To do -
Set down exactly the lines that run from the one containing "S104Y+T107S, with target" to the end of the material below, both included, without pictures.

Supplied data -
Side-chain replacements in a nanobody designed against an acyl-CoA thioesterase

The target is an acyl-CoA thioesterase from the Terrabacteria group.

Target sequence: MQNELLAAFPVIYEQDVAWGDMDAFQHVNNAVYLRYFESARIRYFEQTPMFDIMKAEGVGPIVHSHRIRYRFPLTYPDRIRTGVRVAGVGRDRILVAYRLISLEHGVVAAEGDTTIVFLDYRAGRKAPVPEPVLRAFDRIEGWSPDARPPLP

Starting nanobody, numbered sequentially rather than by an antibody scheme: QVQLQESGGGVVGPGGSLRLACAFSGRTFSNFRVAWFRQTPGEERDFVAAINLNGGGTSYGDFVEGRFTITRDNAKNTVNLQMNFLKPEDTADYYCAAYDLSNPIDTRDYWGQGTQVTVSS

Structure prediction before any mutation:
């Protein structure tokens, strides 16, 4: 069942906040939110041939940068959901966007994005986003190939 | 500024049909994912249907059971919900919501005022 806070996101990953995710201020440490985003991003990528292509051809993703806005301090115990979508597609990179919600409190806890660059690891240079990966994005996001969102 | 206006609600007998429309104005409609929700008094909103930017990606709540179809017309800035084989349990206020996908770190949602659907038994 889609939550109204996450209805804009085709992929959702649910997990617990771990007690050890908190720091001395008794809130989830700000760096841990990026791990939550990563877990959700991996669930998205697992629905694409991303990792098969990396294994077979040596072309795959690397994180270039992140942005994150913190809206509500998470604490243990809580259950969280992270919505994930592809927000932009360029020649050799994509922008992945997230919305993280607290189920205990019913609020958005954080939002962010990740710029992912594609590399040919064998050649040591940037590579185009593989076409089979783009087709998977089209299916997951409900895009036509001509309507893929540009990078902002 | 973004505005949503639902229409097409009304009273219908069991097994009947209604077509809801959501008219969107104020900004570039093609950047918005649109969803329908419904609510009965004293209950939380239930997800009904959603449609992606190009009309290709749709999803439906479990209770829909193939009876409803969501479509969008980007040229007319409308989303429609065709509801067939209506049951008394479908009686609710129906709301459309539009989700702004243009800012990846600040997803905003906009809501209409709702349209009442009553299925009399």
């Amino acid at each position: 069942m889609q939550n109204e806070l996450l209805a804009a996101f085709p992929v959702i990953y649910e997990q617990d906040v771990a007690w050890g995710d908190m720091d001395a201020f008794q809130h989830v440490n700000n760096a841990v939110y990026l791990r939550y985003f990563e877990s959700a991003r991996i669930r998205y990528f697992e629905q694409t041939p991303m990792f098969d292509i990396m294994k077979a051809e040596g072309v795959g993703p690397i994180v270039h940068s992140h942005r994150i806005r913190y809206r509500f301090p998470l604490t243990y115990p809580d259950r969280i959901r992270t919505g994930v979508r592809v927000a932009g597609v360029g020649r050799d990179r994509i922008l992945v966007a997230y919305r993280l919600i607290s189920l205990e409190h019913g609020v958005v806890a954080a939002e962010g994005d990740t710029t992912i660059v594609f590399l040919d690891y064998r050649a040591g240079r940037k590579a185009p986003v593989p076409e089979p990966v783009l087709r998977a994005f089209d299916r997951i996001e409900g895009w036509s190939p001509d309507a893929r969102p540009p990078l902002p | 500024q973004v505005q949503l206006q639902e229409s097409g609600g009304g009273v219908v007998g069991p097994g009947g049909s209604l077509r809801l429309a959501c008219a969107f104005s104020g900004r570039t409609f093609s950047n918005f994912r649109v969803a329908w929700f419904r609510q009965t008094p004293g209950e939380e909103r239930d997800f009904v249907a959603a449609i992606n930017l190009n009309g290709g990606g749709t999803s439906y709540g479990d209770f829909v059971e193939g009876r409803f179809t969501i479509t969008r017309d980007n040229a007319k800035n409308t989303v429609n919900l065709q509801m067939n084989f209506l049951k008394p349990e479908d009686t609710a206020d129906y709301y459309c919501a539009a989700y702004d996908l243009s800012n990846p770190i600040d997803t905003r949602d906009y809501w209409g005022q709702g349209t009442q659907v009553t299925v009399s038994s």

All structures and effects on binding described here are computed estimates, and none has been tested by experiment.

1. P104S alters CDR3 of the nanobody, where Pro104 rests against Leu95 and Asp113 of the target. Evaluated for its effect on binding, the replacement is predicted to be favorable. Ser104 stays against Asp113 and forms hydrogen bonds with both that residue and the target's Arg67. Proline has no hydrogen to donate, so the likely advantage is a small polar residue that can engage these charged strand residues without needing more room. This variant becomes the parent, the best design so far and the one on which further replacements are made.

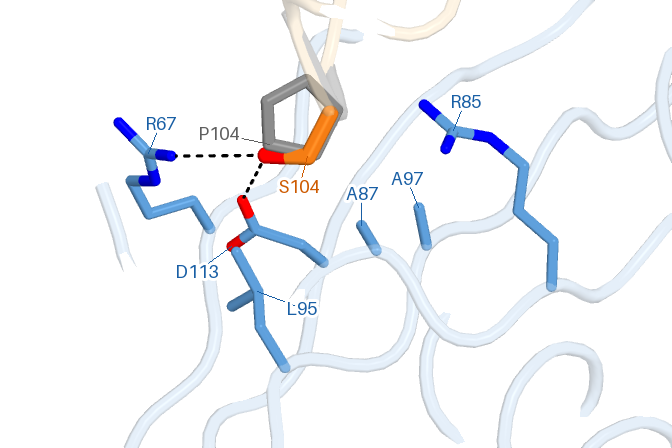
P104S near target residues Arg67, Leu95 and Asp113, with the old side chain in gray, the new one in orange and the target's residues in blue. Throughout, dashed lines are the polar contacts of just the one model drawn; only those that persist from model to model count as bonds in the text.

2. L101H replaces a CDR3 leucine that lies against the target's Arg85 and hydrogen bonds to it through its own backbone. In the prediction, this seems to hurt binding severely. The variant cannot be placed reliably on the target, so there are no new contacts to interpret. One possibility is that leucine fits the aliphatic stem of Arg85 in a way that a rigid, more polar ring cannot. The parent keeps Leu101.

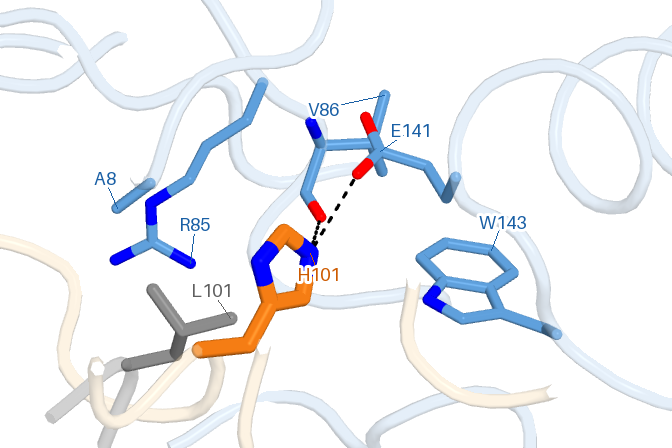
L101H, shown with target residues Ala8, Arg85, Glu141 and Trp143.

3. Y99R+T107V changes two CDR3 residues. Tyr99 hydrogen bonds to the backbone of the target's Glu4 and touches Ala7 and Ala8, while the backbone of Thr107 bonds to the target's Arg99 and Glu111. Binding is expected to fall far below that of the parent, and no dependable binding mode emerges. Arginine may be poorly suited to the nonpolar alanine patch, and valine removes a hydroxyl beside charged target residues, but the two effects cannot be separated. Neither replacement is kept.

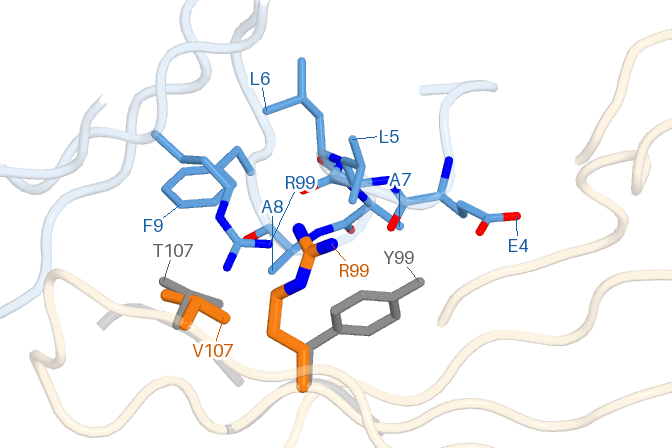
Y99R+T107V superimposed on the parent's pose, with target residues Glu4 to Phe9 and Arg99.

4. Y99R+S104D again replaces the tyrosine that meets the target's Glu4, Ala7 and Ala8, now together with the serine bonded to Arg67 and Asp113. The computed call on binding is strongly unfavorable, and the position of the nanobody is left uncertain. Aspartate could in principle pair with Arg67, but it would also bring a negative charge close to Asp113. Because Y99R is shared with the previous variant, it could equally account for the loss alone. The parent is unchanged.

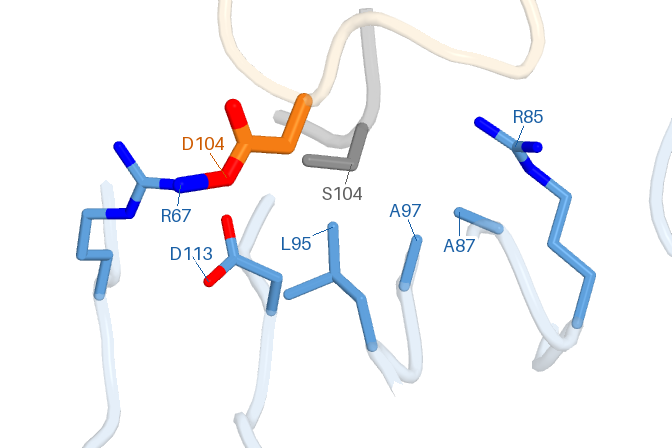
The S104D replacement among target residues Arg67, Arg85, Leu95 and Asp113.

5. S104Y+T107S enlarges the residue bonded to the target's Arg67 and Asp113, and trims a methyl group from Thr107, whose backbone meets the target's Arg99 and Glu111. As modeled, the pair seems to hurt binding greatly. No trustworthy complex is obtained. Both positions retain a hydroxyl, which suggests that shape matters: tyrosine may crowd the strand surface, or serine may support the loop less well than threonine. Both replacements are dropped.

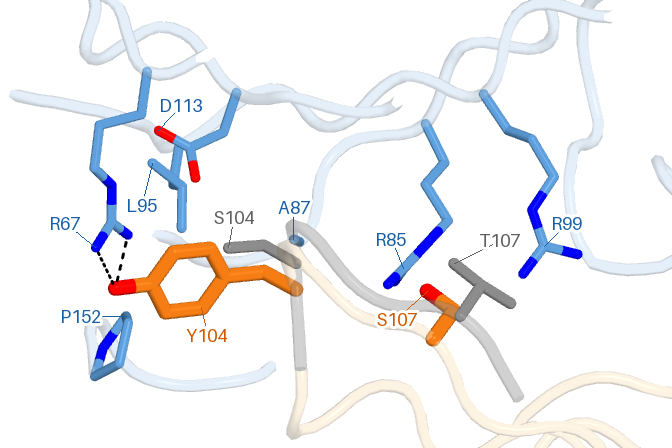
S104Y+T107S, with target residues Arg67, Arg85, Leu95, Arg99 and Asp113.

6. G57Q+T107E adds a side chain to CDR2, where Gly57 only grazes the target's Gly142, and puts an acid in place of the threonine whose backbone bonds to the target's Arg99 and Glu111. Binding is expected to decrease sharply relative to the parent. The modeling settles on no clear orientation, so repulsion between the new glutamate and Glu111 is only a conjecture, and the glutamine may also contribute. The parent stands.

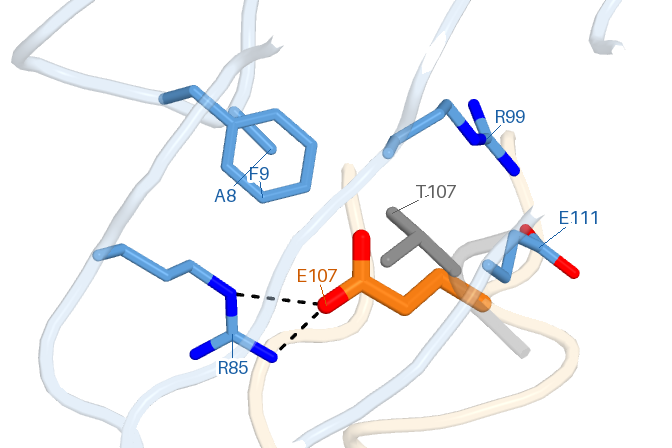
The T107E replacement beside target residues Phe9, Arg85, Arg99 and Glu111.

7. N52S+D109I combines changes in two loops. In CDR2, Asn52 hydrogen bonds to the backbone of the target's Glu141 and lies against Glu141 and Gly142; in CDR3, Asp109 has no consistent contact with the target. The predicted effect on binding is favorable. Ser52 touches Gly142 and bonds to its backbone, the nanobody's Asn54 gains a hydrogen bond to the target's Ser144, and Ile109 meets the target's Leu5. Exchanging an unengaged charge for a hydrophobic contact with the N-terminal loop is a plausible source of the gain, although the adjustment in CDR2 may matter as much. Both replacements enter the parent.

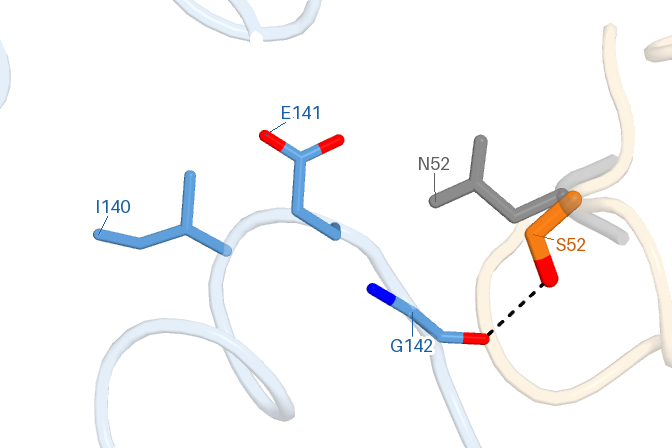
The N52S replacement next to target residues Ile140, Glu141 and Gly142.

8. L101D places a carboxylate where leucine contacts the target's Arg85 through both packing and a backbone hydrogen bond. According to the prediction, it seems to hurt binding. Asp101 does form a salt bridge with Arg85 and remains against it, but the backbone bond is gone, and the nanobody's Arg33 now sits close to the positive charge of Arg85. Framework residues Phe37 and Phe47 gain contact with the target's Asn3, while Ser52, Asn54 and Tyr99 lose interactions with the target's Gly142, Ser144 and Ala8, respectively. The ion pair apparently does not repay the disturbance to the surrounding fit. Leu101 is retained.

Exercise output -
S104Y+T107S, with target residues Arg67, Arg85, Leu95, Arg99 and Asp113.

6. G57Q+T107E adds a side chain to CDR2, where Gly57 only grazes the target's Gly142, and puts an acid in place of the threonine whose backbone bonds to the target's Arg99 and Glu111. Binding is expected to decrease sharply relative to the parent. The modeling settles on no clear orientation, so repulsion between the new glutamate and Glu111 is only a conjecture, and the glutamine may also contribute. The parent stands.

The T107E replacement beside target residues Phe9, Arg85, Arg99 and Glu111.

7. N52S+D109I combines changes in two loops. In CDR2, Asn52 hydrogen bonds to the backbone of the target's Glu141 and lies against Glu141 and Gly142; in CDR3, Asp109 has no consistent contact with the target. The predicted effect on binding is favorable. Ser52 touches Gly142 and bonds to its backbone, the nanobody's Asn54 gains a hydrogen bond to the target's Ser144, and Ile109 meets the target's Leu5. Exchanging an unengaged charge for a hydrophobic contact with the N-terminal loop is a plausible source of the gain, although the adjustment in CDR2 may matter as much. Both replacements enter the parent.

The N52S replacement next to target residues Ile140, Glu141 and Gly142.

8. L101D places a carboxylate where leucine contacts the target's Arg85 through both packing and a backbone hydrogen bond. According to the prediction, it seems to hurt binding. Asp101 does form a salt bridge with Arg85 and remains against it, but the backbone bond is gone, and the nanobody's Arg33 now sits close to the positive charge of Arg85. Framework residues Phe37 and Phe47 gain contact with the target's Asn3, while Ser52, Asn54 and Tyr99 lose interactions with the target's Gly142, Ser144 and Ala8, respectively. The ion pair apparently does not repay the disturbance to the surrounding fit. Leu101 is retained.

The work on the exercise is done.